Her şeyin bir yeri var. Sabahtan akşama kadar Bach dinleyen birinin ruhsal sağlığından şüphe ederim. Çünkü o, hayatı anlatan müzik sanatı yelpazesinin ne gibi renkler taşıdığını sezememiş, kendini tekdüze bir hayata mahkûm etmiş demektir.
Her neyse… Burada size, müzik türleri üzerine temel bir ilkeyi belirtmek istiyorum:
“Şu tür müzik, bu tür müzik yoktur; iyi müzik, kötü müzik vardır.”
Hangi türde olursa olsun iyi müzik, insanı saran, daha ilk cümlesinde sizi kendine çeken, size yüreğini açan ve doğrudan yüreğinize seslenen müziktir. Mozart’ın müziğinde de bulabilirsiniz bunu, Bessie Smith’in söylediği caz şarkılarında da… Ben, başta Karacaoğlan olmak üzere, halk şairlerimizin nice parçasını böyle dokunaklı bulurum. Âşık geleneğinin son kuşak sanatçılarından Veysel’in “Uzun ince bir yoldayım”, Ali İzzet’in “Sakınırım, kıskanırım” adlı eserlerini dinlerken içim titrer. Herhalde sözlerde ve ezgilerde, insanın yüreğine ılıkça değen bir şeyler vardır bu parçalarda.

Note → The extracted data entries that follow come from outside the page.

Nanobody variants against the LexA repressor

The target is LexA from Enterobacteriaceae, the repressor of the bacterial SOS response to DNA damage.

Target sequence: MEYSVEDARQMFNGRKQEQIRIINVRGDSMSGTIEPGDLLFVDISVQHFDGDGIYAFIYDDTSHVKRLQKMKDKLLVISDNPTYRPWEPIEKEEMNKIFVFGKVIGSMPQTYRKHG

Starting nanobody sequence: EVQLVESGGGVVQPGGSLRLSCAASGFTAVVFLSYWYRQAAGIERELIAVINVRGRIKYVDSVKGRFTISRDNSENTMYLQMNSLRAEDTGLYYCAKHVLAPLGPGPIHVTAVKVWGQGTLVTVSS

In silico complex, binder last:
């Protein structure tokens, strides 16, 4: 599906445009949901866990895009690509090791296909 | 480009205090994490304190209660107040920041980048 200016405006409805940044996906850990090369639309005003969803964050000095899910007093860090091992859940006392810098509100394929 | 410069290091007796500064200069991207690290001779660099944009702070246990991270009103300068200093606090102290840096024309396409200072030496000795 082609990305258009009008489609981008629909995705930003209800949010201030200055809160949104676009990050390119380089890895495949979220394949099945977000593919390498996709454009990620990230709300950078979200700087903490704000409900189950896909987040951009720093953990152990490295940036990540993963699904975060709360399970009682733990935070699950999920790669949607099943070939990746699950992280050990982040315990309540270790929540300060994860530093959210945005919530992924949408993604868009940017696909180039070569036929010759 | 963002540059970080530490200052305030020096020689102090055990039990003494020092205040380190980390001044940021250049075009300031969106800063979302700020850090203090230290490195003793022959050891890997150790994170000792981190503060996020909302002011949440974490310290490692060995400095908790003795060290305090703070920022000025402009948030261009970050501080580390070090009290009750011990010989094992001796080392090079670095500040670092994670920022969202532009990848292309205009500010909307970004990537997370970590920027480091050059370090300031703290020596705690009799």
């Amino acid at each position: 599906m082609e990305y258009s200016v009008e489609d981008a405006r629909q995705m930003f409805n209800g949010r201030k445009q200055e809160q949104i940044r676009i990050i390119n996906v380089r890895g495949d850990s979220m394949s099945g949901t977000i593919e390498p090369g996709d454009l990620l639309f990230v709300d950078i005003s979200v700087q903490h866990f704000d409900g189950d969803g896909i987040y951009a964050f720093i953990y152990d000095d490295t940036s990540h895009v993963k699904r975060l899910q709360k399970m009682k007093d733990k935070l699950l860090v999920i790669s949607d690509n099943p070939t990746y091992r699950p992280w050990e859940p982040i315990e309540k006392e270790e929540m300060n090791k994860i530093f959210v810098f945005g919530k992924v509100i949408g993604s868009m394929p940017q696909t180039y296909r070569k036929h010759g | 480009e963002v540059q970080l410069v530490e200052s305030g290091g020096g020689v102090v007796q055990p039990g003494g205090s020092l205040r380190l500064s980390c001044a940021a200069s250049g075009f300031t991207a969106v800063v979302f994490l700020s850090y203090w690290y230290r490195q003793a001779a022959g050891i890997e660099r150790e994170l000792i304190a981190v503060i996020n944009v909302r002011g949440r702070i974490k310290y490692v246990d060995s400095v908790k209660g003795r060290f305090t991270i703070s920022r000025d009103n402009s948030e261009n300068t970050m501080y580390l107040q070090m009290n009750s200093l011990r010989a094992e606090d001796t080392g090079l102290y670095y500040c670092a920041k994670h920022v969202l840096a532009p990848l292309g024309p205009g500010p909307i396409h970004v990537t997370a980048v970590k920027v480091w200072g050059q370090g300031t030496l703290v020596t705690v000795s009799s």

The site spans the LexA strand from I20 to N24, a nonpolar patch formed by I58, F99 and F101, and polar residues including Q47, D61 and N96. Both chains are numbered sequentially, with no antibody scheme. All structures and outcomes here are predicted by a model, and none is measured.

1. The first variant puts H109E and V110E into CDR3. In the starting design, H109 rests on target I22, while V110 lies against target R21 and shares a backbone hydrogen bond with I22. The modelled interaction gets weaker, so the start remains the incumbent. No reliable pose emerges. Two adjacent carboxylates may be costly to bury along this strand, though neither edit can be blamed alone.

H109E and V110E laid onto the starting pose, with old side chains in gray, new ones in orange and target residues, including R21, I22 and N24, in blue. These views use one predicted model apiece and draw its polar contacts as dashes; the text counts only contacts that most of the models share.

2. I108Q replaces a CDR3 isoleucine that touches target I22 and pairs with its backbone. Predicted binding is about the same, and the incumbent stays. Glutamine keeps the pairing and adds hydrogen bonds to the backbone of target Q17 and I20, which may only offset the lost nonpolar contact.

Bizim popüler parçalarımızda uyumu ve içtenliği zor buluyoruz. Doğrusunu isterseniz, biçim güzelliğine, sadeliğe, yumuşak bir söyleyişe önem vererek derinlik kazanan popüler şarkılarımız pek az. Üzülmeyelim, dünyanın her yerinde böyledir bu: Yirminci yüzyıldan başlayarak sanayi haline gelmiş olan popüler müzik parçalarının üretimi, her yıl on binlerce şarkıyı kapsıyor. Onların içinde, yüreğimizde yer eden parçalar azdır, ama kimi şarkılar da “unutulmayanlar” arasına girer. Uygar ülkelerin klasik müzik eleştirmenleri, Beatles’ın ünlü şarkısı “Yesterday”in melodik düzeyini, Robert Schumann’ın “Lied”leriyle karşılaştırmıştı, unutmayalım.